POC @ Pride NYC
Renowned photographer Ruben Natal-San Miguel took to the streets this Pride month and focused his lens on the color and diversity of New York’s LGBTQIA+ community.
NYC Pride March
Outlandish outfits, extravagant floats and spontaneous dance parties are mixed in with the political components of this annual civil rights march celebrating LGBTQ+ equality and attended by people from all over the world. The event commemorates the first gay rights march, held in NYC on June 28, 1970, to celebrate the first anniversary of the Stonewall Uprising.
New York City Dyke March
The New York City Dyke March is a protest march, not a parade.
The March is a demonstration of our First Amendment right to protest and takes place without permits or sponsors. We recognize that we must organize among ourselves to fight for our rights, safety, and visibility.
Thousands of Dykes take the streets each year in celebration of our beautiful and diverse Dyke lives, to highlight the presence of Dykes within our community, and in protest of the discrimination, harassment, and violence we face in schools, on the job, and in our communities.
Any person who identifies as a dyke is welcome to march regardless of gender expression or identity, sex assigned at birth, sexual orientation, race, age, political affiliation, religious identity, ability, class, or immigration status.
Pride at the Piers
Once a working part of the New York waterfront, the Pier had physically decayed by the 1980s and had developed a vibrant gay social scene for "cruising". Since renovations and the opening of the Hudson River Park's new Greenwich Village segment in 2003, it has retained its role as a gathering place for gay youth from New York City and New Jersey who have been congregating at the pier since the 1970s.
However, residents of Christopher Street have complained about noisy teenagers leaving the park after its 1 a.m. curfew.
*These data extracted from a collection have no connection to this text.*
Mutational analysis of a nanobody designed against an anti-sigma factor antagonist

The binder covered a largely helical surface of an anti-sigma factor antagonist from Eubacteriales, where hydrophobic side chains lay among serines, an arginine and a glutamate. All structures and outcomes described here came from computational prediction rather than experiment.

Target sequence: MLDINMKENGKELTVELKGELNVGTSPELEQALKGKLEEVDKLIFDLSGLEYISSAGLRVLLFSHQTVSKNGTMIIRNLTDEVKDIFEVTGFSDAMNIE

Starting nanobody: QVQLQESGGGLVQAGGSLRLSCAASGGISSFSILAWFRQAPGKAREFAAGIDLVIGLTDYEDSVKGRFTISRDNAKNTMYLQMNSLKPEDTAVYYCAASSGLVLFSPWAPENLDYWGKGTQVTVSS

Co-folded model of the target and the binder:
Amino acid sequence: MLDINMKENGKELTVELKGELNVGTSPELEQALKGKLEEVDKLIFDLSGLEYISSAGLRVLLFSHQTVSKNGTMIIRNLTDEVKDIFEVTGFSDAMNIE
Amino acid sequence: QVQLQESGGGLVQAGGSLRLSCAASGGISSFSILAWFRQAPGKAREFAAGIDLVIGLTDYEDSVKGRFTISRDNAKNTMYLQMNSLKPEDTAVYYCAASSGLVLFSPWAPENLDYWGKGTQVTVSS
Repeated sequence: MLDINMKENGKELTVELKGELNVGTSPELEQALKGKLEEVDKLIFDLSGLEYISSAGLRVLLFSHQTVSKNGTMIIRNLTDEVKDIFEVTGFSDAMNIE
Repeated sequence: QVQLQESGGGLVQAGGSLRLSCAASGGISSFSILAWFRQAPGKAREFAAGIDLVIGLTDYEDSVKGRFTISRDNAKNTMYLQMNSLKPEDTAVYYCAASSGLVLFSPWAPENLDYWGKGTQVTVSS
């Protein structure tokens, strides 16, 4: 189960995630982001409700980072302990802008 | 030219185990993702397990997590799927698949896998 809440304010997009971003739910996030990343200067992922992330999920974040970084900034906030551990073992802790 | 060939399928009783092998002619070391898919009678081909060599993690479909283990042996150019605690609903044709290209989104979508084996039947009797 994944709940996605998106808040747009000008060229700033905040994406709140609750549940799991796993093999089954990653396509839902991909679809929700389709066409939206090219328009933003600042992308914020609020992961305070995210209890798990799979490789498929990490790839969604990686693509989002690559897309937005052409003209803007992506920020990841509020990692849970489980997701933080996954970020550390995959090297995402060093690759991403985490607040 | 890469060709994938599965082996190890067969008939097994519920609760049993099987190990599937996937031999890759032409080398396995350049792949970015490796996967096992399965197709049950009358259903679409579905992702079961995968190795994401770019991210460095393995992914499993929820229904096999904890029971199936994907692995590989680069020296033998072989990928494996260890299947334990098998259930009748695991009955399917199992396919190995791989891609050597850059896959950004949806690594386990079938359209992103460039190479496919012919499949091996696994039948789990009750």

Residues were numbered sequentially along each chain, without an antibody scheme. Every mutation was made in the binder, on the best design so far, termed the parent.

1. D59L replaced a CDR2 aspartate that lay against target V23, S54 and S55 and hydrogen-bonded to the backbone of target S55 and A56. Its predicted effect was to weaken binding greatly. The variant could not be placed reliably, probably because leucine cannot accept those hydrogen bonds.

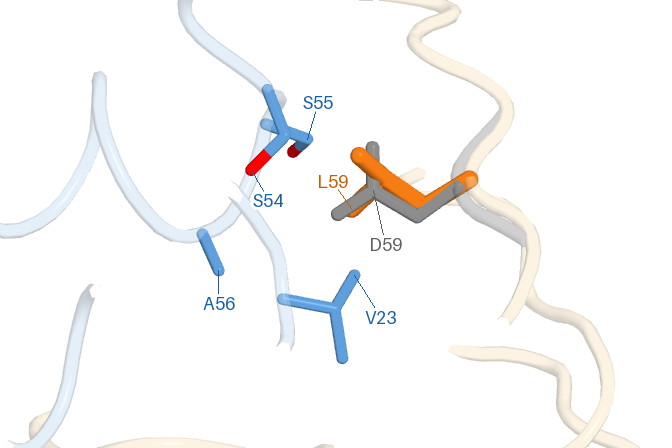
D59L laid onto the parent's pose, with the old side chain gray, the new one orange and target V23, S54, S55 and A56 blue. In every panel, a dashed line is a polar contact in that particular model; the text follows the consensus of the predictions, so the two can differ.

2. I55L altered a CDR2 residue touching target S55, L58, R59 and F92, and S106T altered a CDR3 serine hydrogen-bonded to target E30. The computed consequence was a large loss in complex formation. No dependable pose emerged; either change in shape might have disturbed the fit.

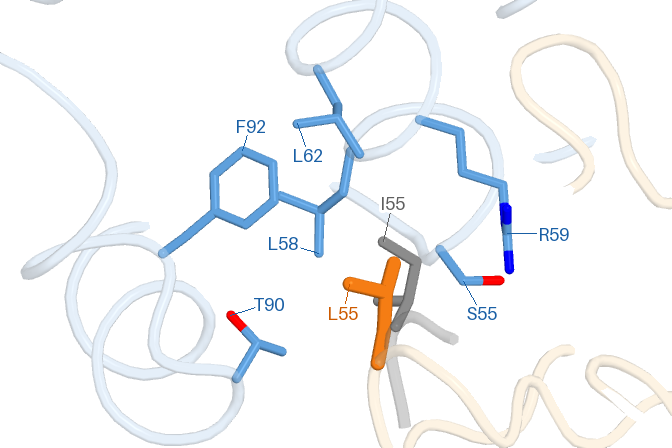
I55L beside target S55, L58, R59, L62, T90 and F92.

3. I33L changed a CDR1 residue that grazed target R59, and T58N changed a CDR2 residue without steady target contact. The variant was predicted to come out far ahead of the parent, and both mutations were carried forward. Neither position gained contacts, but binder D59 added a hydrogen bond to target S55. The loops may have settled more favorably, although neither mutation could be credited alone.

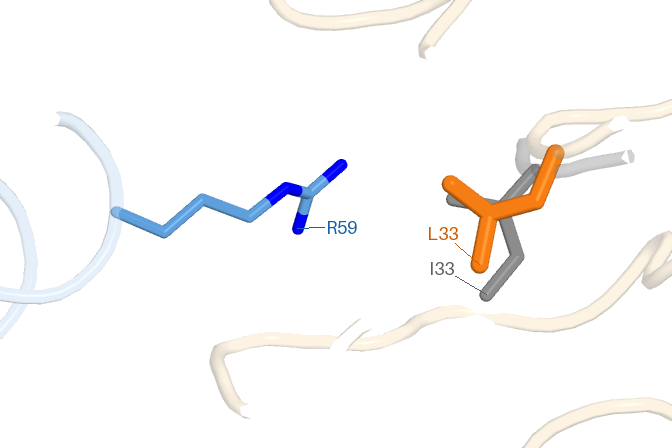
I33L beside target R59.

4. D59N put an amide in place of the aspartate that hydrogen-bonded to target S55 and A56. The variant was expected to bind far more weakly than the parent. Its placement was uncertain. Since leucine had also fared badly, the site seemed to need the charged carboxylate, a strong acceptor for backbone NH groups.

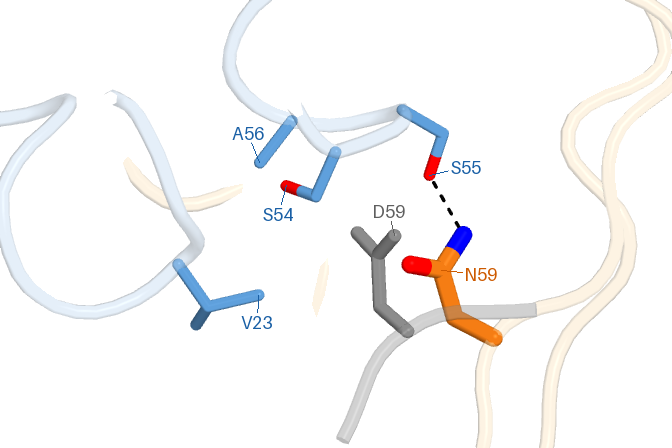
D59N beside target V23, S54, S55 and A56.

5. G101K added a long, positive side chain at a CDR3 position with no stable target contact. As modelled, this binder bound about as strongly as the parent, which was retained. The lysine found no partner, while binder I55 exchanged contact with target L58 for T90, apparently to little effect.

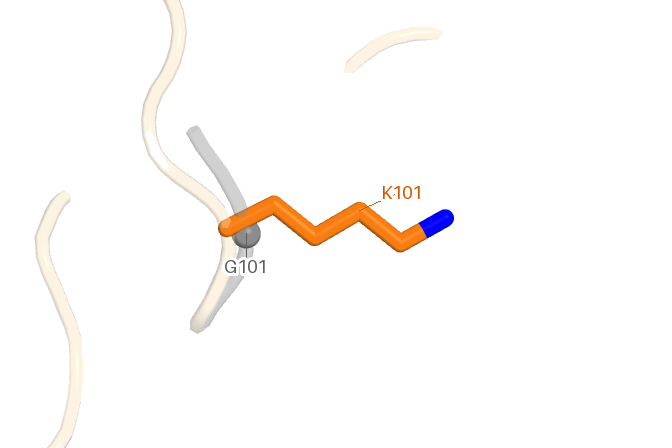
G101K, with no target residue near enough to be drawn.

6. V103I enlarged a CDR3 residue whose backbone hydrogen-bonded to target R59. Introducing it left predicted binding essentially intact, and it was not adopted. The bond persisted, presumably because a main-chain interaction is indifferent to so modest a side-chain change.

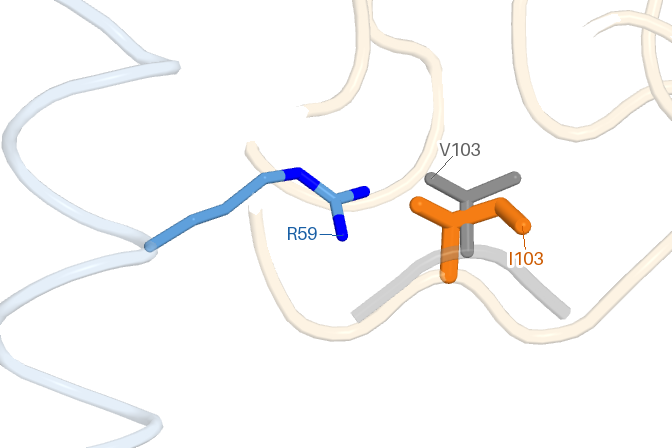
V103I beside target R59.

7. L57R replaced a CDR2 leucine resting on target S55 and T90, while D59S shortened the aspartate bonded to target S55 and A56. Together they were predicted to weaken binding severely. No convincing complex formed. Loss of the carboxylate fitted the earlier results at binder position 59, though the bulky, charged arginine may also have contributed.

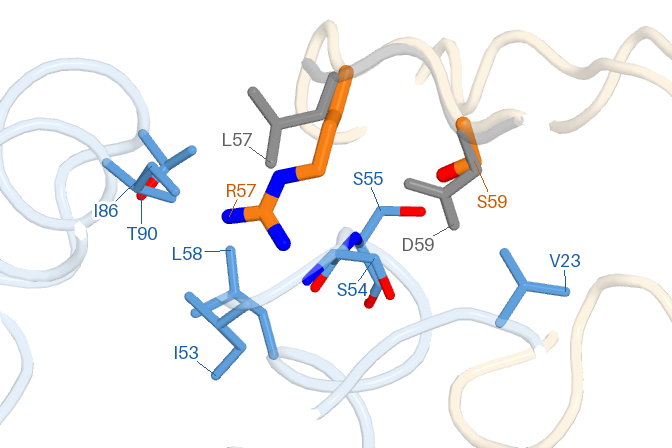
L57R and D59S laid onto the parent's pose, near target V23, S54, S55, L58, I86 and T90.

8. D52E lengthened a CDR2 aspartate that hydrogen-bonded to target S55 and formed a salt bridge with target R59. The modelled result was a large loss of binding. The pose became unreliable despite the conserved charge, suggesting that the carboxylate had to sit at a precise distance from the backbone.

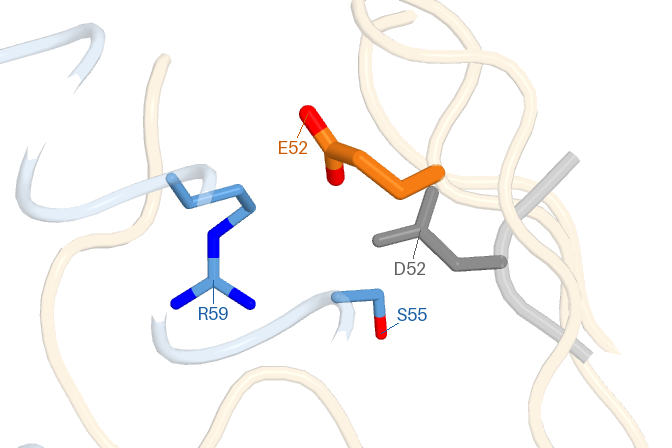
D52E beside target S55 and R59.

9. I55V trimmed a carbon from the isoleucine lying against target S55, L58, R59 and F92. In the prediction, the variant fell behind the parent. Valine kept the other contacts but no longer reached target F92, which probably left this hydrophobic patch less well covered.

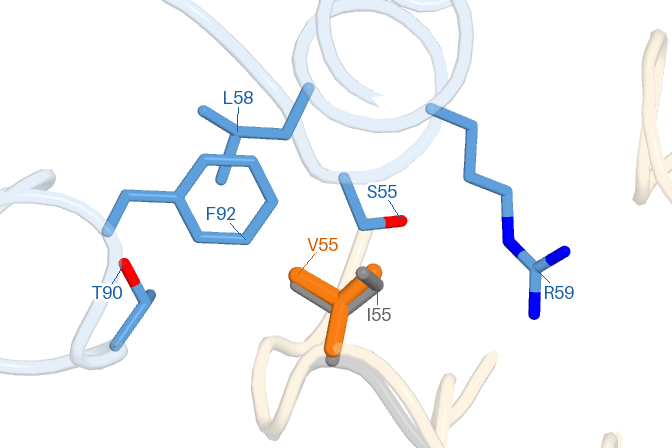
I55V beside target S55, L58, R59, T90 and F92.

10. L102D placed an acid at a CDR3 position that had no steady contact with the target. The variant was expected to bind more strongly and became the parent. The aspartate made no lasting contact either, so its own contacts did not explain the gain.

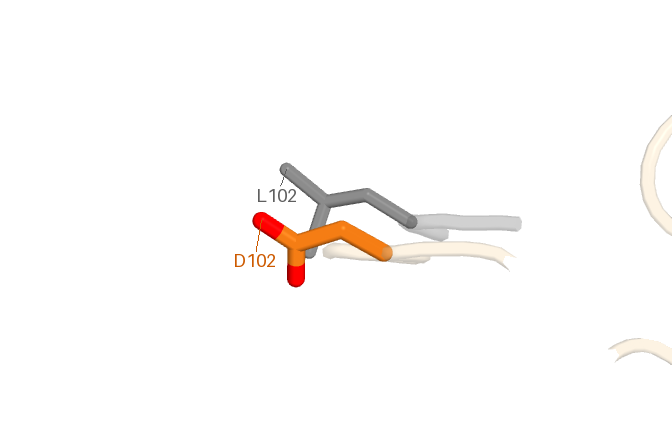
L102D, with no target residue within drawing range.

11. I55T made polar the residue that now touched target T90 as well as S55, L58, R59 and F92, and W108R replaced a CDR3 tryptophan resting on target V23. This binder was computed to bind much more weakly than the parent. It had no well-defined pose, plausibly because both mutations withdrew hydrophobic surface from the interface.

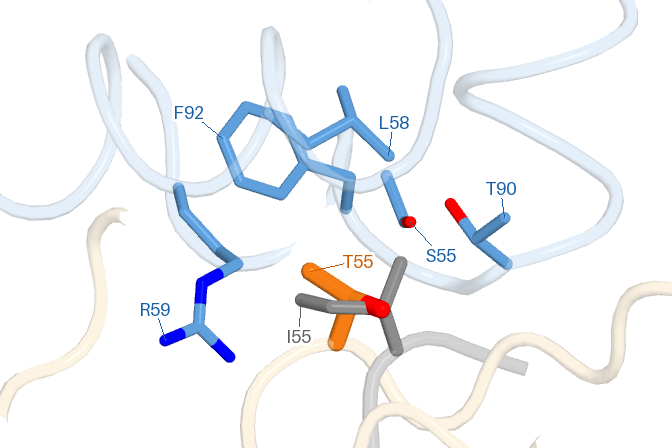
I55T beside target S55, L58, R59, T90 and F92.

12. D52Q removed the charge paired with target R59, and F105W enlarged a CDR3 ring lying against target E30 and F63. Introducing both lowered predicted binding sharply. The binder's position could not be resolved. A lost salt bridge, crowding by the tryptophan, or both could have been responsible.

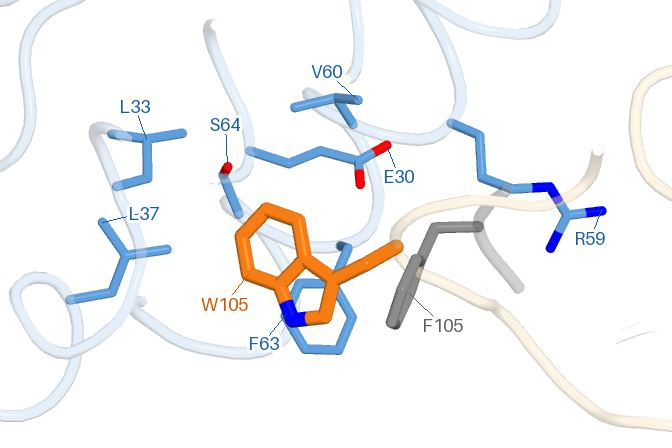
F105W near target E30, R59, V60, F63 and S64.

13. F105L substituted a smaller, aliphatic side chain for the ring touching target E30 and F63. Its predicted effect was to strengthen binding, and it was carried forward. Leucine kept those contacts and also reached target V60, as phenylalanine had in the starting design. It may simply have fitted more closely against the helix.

Neighborhood leaders and speculators in the area's townhouse market make frequent use of the term "unruly" to describe the pier's users, many of whom are African American or Latino gay youth. Opponents of plans to displace the pier's users have sometimes accused neighborhood leaders and speculators of employing racist code to solicit support for their planned changes. Community residents created a new plan in 2005 to have the Park Enforcement Patrol escort the teens to the 14th and Hudson Street exits. According to an article in AM New York Metro, "A proposal by Connie Fishman ... to barricade the park’s Christopher St. exit at 1 a.m., when the Hudson River Park closes ... and thus reduce late-night noise and crowding on Christopher St." The teenage users of the park responded angrily to the proposed restrictions on the Christopher Street exit and asked instead for the curfew to be moved to 4 a.m., arguing that there will be less of a crowd leaving the park at that time. A group called FIERCE (Fabulous Independent Educated Radicals for Community Empowerment) has been helping LGBT youth fight for later curfews at Christopher Street Pier; a 2001 film showcased the group's campaign to save the pier.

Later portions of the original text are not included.